Anche nel mondo contemporaneo vi sono poteri politici sacralizzati.
Siamo europei: anche nelle nostre società è così. La massima sacralizzazione
del potere politico si riscontra, nelle società europee, quelle del nostro
continente e quelle di colonizzazione europee, nella nostra Chiesa. Essa sotto
molti aspetti è ancora organizzata come un impero religioso, quindi come uno
stato, e ne possiede anche un simulacro qui da noi in città, nel quartiere
romano di Borgo. Lo definisce stato in modo non del
tutto conforme al Trattato che nel 1929 il papato romano,
regnante Achille Ratti - Pio 11°, concluse “ In nome della Santissima
Trinità”, come è scritto nel preambolo di quell’accordo internazionale,
con il Regno d’Italia, rappresentato nell’occasione del Duce del
Fascismo, Benito Mussolini. Infatti in quel Trattato si
legge che “è istituita la Città del Vaticano”, e mai si parla di
tale entità politica come di uno stato. Ma anche negli stati
dell’Unione Europea, benché basata sul principio della laicità delle
istituzioni pubbliche, si avvertono vari livelli di sacralizzazione del
potere politico. Una ripresa di sacralizzazione politica si avverte negli stati
dell’Europa orientale che all’inizio degli anni ’90 uscirono dal dominio dei
regimi comunisti. A livello simbolico, il mantenere il Crocifisso negli spazi
pubblici è una manifestazione di sacralizzazione delle
istituzioni pubbliche, anche se ora se ne propongono altre giustificazioni, in
genere poco convincenti dove vige il principio supremo della laicità
dello Stato.
Il principio giuridico, e addirittura costituzionale,
della laicità dello Stato significa prendere atto che non vi è
potere politico che possa arrogarsi di governare “per grazia di Dio,
sottraendosi così al giudizio collettivo e alla possibilità di essere cambiato.
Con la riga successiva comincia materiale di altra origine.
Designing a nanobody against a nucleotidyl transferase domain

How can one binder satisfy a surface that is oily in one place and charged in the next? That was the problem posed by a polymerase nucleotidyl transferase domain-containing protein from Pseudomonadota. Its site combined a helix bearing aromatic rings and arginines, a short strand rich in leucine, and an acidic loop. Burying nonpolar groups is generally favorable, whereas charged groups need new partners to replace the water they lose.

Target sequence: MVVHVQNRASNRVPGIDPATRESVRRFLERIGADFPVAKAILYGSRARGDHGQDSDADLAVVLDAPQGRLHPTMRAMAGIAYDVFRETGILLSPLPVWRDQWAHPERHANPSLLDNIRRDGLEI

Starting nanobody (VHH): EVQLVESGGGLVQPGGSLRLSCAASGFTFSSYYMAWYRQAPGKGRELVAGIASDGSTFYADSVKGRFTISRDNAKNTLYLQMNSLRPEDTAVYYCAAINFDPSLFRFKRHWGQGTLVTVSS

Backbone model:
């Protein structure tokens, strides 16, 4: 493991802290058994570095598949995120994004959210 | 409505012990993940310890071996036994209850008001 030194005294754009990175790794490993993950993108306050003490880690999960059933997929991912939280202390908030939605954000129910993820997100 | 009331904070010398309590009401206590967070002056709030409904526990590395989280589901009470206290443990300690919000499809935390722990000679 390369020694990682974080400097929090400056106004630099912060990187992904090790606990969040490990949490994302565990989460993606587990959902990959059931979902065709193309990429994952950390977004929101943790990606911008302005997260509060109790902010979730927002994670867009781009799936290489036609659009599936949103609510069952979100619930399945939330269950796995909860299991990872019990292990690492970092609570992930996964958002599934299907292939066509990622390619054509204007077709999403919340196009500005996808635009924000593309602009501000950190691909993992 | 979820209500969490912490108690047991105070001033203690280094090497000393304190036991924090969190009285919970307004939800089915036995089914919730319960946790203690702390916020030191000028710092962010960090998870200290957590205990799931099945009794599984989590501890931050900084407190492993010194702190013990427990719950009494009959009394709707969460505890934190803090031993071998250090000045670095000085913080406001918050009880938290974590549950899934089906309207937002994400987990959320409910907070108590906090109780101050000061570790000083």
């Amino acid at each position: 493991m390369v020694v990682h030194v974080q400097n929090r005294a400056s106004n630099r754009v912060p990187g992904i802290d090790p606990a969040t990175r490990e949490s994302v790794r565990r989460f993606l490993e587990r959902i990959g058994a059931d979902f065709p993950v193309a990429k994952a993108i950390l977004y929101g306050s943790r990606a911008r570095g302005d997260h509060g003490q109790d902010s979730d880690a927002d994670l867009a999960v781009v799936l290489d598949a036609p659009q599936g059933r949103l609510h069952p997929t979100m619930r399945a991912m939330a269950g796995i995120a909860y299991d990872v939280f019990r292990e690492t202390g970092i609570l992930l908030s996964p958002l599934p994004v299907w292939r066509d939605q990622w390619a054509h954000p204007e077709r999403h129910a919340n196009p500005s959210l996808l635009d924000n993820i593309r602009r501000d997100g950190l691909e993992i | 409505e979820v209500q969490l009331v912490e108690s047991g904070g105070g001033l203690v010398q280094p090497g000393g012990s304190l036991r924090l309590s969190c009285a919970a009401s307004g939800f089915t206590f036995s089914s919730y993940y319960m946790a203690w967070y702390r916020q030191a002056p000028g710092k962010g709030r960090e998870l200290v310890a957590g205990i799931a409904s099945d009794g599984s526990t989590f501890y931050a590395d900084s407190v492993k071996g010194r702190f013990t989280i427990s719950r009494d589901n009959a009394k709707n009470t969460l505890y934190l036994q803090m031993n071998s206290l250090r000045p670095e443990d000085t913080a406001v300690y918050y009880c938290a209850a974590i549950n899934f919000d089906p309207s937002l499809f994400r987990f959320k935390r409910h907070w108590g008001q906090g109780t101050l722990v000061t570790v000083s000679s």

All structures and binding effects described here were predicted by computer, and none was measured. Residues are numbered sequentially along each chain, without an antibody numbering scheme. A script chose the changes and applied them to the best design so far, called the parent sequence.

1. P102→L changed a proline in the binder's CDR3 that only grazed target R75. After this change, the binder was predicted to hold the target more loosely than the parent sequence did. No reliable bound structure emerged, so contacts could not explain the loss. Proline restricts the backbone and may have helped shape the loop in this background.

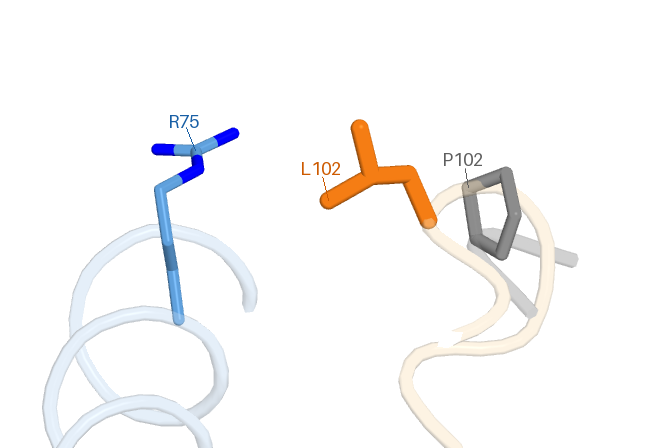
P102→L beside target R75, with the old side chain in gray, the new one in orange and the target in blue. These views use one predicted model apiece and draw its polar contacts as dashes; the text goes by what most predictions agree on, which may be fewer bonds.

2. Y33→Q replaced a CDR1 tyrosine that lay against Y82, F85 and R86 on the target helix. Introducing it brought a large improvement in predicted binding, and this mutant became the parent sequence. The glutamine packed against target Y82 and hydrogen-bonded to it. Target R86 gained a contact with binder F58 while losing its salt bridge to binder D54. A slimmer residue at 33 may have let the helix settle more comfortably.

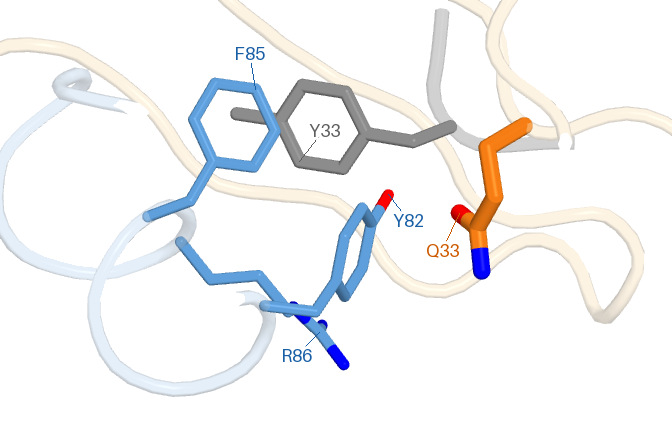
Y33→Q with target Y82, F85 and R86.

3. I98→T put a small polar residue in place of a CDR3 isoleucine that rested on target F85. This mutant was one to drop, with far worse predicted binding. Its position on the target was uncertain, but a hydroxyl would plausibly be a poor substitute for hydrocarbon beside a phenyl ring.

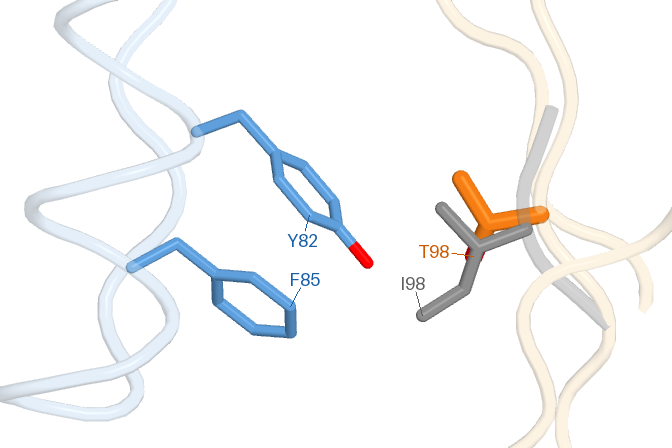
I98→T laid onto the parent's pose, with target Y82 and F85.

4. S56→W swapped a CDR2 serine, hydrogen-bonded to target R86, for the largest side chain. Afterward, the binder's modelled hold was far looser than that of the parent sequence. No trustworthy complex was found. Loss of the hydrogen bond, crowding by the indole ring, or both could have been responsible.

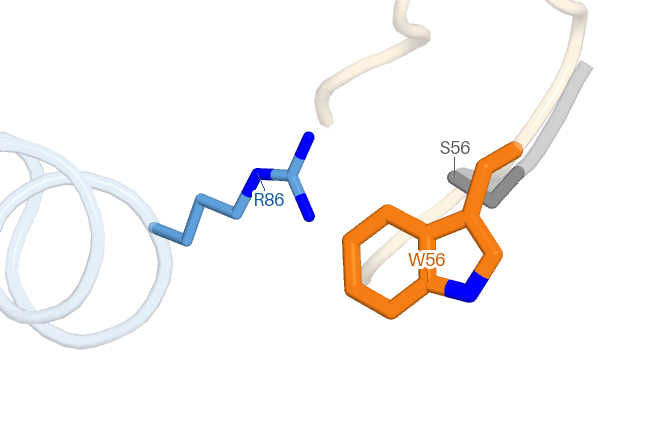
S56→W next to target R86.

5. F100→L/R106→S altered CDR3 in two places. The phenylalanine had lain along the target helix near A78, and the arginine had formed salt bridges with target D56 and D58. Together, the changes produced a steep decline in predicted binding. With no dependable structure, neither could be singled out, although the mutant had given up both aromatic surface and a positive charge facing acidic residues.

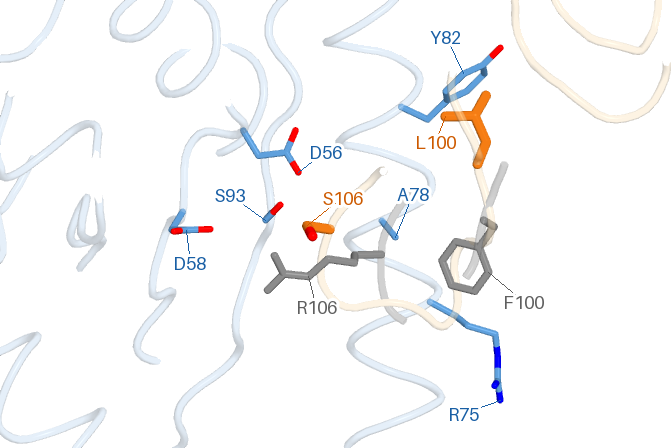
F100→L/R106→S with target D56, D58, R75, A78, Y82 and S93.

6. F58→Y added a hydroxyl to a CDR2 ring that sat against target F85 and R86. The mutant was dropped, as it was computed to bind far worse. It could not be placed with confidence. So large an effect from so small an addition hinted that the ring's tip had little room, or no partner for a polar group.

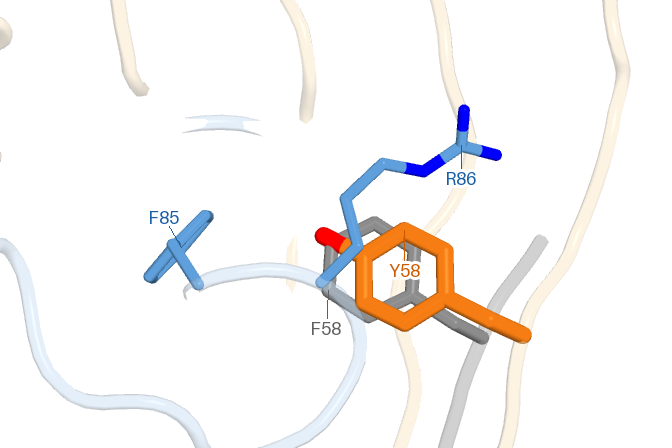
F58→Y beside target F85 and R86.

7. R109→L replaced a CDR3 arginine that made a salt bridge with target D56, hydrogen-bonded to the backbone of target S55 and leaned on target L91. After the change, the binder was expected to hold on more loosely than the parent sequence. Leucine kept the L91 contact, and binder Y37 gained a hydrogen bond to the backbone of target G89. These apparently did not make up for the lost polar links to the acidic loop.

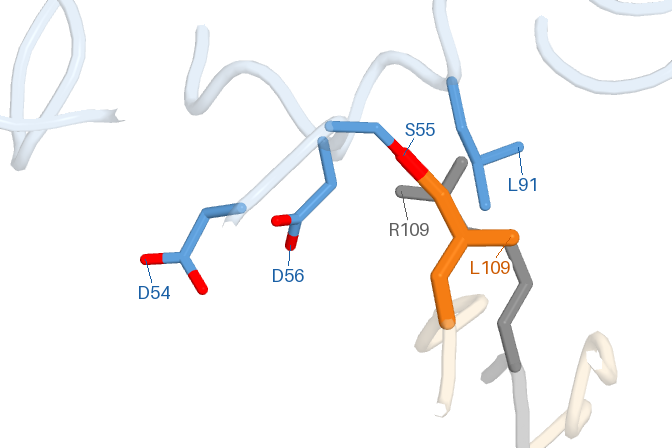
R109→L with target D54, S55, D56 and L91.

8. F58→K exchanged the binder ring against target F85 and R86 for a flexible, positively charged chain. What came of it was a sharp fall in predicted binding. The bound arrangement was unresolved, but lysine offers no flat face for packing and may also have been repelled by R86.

Esso è fondamentale per lo sviluppo dei processi democratici. E’ chiaro che non
è in questione la nostra religione, ma la sua strumentalizzazione
politica, per la sacralizzazione del potere politico.
Storicamente il processo di desacralizzazione del
potere politico iniziò con il finire dell’era storia che definiamo Medioevo europeo,
nel Quattrocento. Esso fu innescato da sviluppi dell’economia che andarono di
pari passo a quelli delle scienze. Nelle città si aprirono nuovi spazi di
libertà per aumentare il benessere privato e collettivo, le relazioni
commerciali si intensificarono, si scoprirono nuove terre, che apparivano come
nuovi mondi. Lo sviluppo delle scienze, nelle università europee
cominciò a rendere un’immagine più realistica del cosmo e dei fatti naturali.
Dal Duecento in Europa si svilupparono università degli
studi, istituzioni di studi superiori, le quali in genere, in epoca e
ambienti sociali di fortissima sacralizzazione del
potere politico, erano dominate dalla teologia della nostra fede. L’ordine
naturale e sociale dovevano combaciare, andare di pari passo, perché frutto di
una medesima volontà celeste, che aveva istituito sulla terra dei delegati, tra
i quali il papato romano, proprio in quell’epoca, pretendeva di essere il più
potente. A quel periodo risale l’istituzione del potente sistema di polizia
politica del papato romano, l’Inquisizione, che segnò tragicamente il
secondo Millennio, travagliando le vite di quasi tutti i riformatori in ogni
campo, fino all’affermazione dei processi democratici nel Settecento. Un
esempio di come la si pensava a quei tempi lo si ritrova nella Divina
Commedia di Dante Alighieri, scritta nel Trecento, un documento
essenzialmente di critica politica e religiosa in cui si riflettono le
concezioni dell’epoca sull’universo.
Il primo regno ad essere colpito dal processo di desacralizzazione,
quindi ad essere messo in questione nella sua legittimazione sacrale,
fu, nel Cinquecento, il papato romano, con la Riforma promossa
del monaco agostiniano Martin Lutero (1483-1546) professore nell’università di
Wittemberg, nella regione tedesca della Sassonia, nel Nord-Est della Germania.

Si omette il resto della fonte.